With regard to intent, this Court has stated:

“Normally there is no direct evidence of intent. ‘ “ ‘Intent, we know, being a state or condition of the mind, is rarely, if ever, susceptible of direct or positive proof, and must usually be inferred from the facts testified to by witnesses and the circumstances as developed by the evidence.’” Ex parte C.G., 841 So.2d 292, 301 (Ala.2002), quoting Pumphrey v. State, 156 Ala. 103, 106, 47 So. 156, 157 (1908).’ ”

Brawn v. State, 11 So.3d 866, 914 (Ala.Crim.App.2007). “ ‘The question of intent is hardly ever capable of direct proof. Such questions are normally questions for the jury.’” 11 So.3d at 914 (quoting Payne v. State, 946 So.2d 930, 935 (2006)(other citations omitted)).

Contrary to Peak’s contention on appeal, there was ample evidence from which the jury could have concluded that Peak, at the very least, aided and abetted Muse in the robbery and murder of Keah-ey. Indeed, the evidence indicates that either Peak or Muse or both fired shots that resulted in Keahey’s death. The evidence, when viewed in a light most favorable to the State, established that two armed men entered Mitchell’s house while Mitchell and Keahey were sleeping. Mitchell identified the two men as Muse and Peak. Mitchell testified that she was able to identify Muse and Peak based on their respective body types, their voices, and their eyes, which she observed through the holes in the ski masks the men wore. Once inside the house, Muse and Peak stole items from Keahey, including his wallet. Mitchell testified that she then heard the men “tussling,” heard Keahey “holler,” and heard gunshots a few moments later.

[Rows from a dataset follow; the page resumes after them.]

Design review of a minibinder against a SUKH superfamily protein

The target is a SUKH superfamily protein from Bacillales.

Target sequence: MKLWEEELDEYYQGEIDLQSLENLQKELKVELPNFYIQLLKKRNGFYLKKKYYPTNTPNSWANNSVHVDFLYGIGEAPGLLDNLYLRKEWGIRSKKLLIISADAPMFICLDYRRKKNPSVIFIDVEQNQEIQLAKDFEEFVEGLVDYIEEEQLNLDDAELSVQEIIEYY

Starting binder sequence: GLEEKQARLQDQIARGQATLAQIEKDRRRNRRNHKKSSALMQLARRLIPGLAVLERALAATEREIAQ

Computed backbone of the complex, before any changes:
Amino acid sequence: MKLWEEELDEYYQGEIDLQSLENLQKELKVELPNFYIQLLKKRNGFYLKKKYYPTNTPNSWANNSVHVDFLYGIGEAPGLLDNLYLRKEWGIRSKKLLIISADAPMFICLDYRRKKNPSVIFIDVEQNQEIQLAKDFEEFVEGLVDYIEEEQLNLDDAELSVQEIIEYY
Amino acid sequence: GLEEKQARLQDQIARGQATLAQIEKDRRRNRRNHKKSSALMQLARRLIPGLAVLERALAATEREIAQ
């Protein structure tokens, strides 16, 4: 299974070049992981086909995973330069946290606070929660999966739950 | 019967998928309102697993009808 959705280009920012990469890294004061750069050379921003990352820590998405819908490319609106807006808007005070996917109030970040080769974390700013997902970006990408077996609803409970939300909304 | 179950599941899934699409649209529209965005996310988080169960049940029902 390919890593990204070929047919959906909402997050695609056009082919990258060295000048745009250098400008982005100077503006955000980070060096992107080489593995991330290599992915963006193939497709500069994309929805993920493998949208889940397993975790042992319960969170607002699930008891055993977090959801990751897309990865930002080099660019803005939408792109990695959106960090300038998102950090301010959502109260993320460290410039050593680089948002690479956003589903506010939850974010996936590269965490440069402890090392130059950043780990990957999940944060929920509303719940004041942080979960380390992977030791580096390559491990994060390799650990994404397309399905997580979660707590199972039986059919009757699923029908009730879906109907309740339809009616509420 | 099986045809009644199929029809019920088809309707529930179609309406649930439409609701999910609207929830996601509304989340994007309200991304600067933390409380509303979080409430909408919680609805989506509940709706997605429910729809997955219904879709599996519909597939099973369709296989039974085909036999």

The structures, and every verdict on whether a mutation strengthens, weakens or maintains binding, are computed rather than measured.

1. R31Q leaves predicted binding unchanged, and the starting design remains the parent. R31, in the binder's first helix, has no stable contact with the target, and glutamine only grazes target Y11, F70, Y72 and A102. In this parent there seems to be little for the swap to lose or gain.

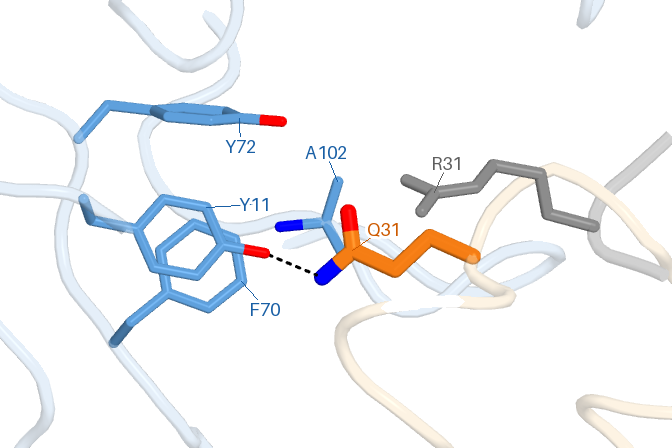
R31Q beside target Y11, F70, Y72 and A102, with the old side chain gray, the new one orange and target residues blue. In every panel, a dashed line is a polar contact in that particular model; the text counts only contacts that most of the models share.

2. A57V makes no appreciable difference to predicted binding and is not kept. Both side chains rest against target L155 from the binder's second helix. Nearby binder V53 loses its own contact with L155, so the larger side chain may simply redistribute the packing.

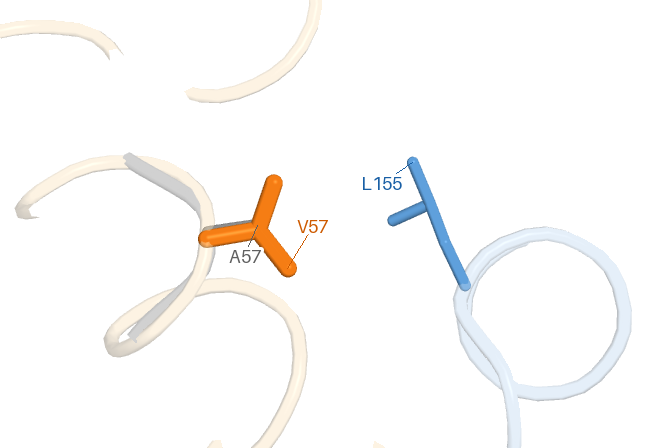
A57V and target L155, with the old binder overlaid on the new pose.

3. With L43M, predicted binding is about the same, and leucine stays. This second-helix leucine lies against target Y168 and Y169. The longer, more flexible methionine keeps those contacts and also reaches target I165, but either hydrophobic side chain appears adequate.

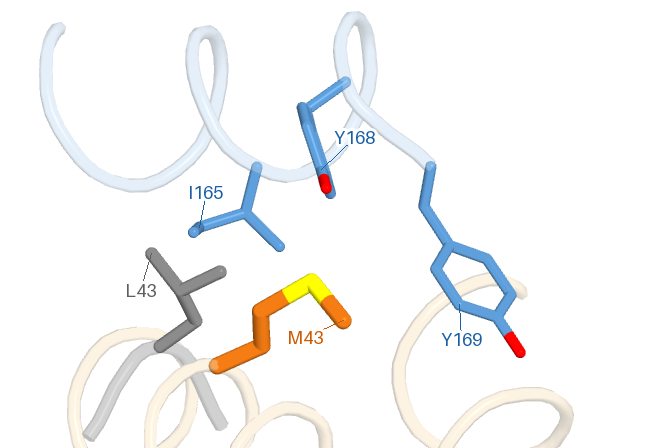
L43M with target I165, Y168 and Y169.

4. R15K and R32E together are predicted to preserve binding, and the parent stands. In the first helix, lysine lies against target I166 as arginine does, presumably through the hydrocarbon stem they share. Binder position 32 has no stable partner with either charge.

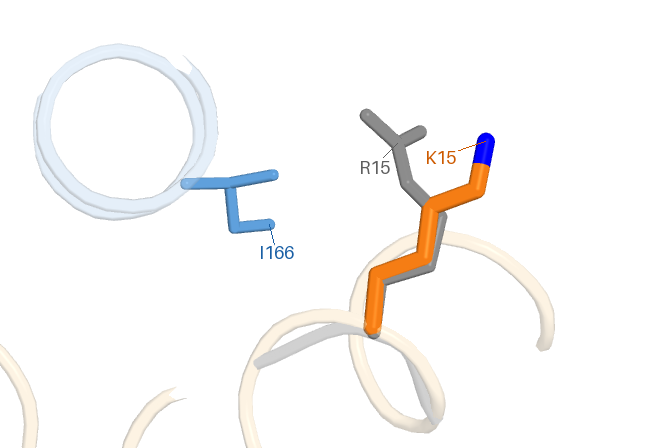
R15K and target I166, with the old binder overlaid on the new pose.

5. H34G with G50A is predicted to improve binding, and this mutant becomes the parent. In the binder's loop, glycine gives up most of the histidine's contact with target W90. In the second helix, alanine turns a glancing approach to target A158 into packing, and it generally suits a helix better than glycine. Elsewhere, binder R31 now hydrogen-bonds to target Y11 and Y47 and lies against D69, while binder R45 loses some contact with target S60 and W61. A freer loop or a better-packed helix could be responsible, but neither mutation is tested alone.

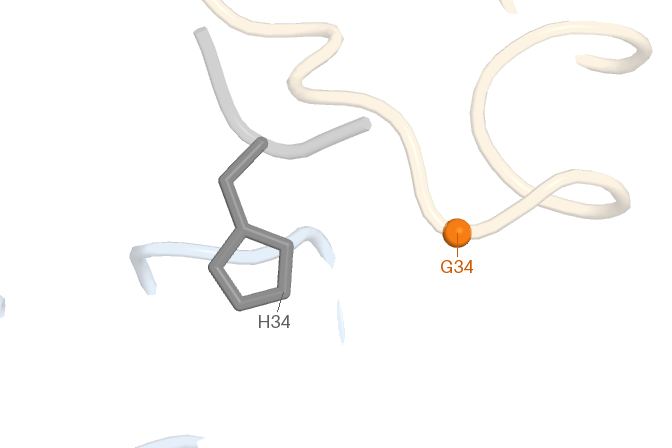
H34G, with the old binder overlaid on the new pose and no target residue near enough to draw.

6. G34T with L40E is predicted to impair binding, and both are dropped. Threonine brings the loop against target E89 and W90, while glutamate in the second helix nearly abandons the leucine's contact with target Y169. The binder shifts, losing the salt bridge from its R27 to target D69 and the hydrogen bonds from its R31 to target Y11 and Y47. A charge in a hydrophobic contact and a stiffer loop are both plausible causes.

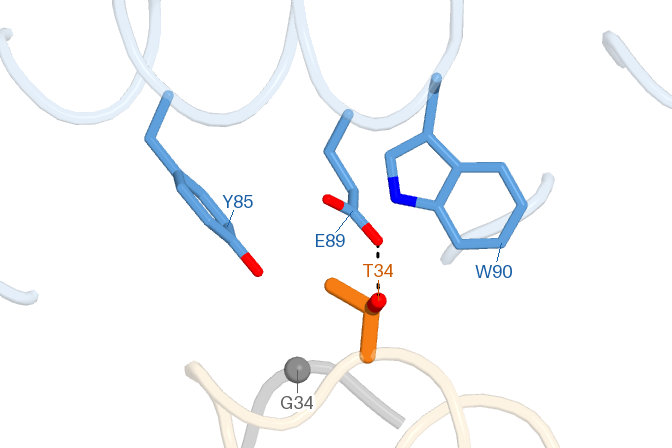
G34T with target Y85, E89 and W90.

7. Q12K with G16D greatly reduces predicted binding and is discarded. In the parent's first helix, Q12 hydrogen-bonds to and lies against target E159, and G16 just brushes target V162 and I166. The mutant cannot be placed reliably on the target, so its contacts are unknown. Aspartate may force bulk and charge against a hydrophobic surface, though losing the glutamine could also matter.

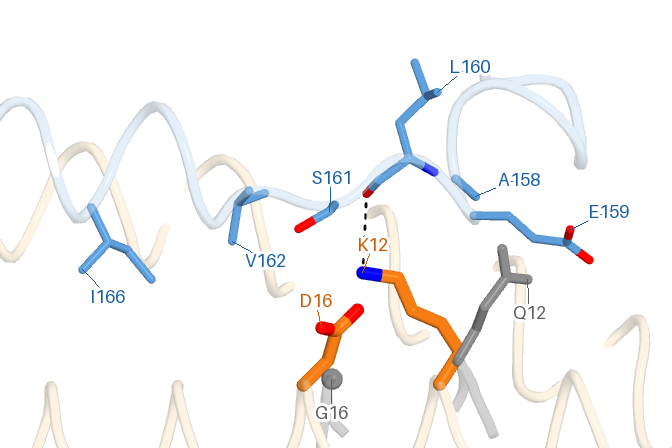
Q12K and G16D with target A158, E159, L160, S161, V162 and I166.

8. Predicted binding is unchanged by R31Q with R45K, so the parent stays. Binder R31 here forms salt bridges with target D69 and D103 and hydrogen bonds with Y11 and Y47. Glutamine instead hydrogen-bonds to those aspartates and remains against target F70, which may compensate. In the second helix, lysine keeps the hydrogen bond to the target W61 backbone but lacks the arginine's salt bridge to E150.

Keahey died from injuries sustained following multiple gunshot wounds. Mitchell testified that shortly after Keahey’s murder, Peak expressed remorse for the murder. Bullet casings later found at the crime scene indicated that two weapons — a 9mm handgun and a 10mm handgun — were used to commit the robbery and murder. Muse and Peak’s cousin, Christopher Harvell, testified that Muse owned a 9mm handgun and a 10mm handgun and that Peak carried a 9mm handgun that belonged to Muse.

Mitchell’s testimony established Peak’s participation in the robbery and murder of Keahey. This Court has repeatedly recognized that the testimony of an eyewitness alone is sufficient to support a conviction. Dunning v. State, 659 So.2d 995, 998 (Ala.Crim.App.1994) (testimony of victim alone sufficient to establish prima facie case of robbery); Brewer v. State, 497 So.2d 567, 569 (Ala.Crim.App.1986) (same). Furthermore, “ ‘[t]he question of the victim[’s] credibility is one for the jury and not for this Court.’” Rowell v. State, 647 So.2d 67, 69 (Ala.Crim.App.1994) (quoting Coats v. State, 615 So.2d 1260, 1260 (Ala.Crim.App.1992)). Peak’s actions and presence at the time of the robbery and subsequent shooting of Keahey evidenced his complicity in the criminal activity. Given the evi*922dence presented at trial and the standard by which we review the evidence, there was sufficient evidence presented from which the jury could have concluded that Peak participated in the robbery and murder of Keahey.

Based on the foregoing, the judgment of the circuit court is affirmed.

AFFIRMED.

WINDOM, P. J., and WELCH, J., concur. JOINER, J., concurs specially, with opinion. BURKE, J., joins in special writing.

. Miranda v. Arizona, 384 U.S. 436, 86 S.Ct. 1602, 16 L.Ed.2d 694 (1966).

. In support of his contention that the circuit court abused its discretion in denying his motion for a mistrial, Peak also argues that the circuit court’s actions violated Rule 18.4(g)(3), Ala. R.Crim. P., because the last two people struck were not ultimately considered the alternate jurors in this case. Peak raises this argument as a basis for reversal for the first time on appeal. " 'Review on appeal is restricted to questions and issues properly and timely raised at trial.' " Ex parte Coulliette, 857 So.2d 793, 794 (Ala.2003) (quoting Newsome v. State, 570 So.2d 703, 717 (Ala.Crim.App.1989)). Because Peak did not present this argument to the circuit court and, in turn, that court did not consider this argument, we decline to address the merits of this particular argument on appeal.

. Peak does not specifically challenge Valencia Harvell's testimony that she overheard Muse say that he intended to rob Keahey.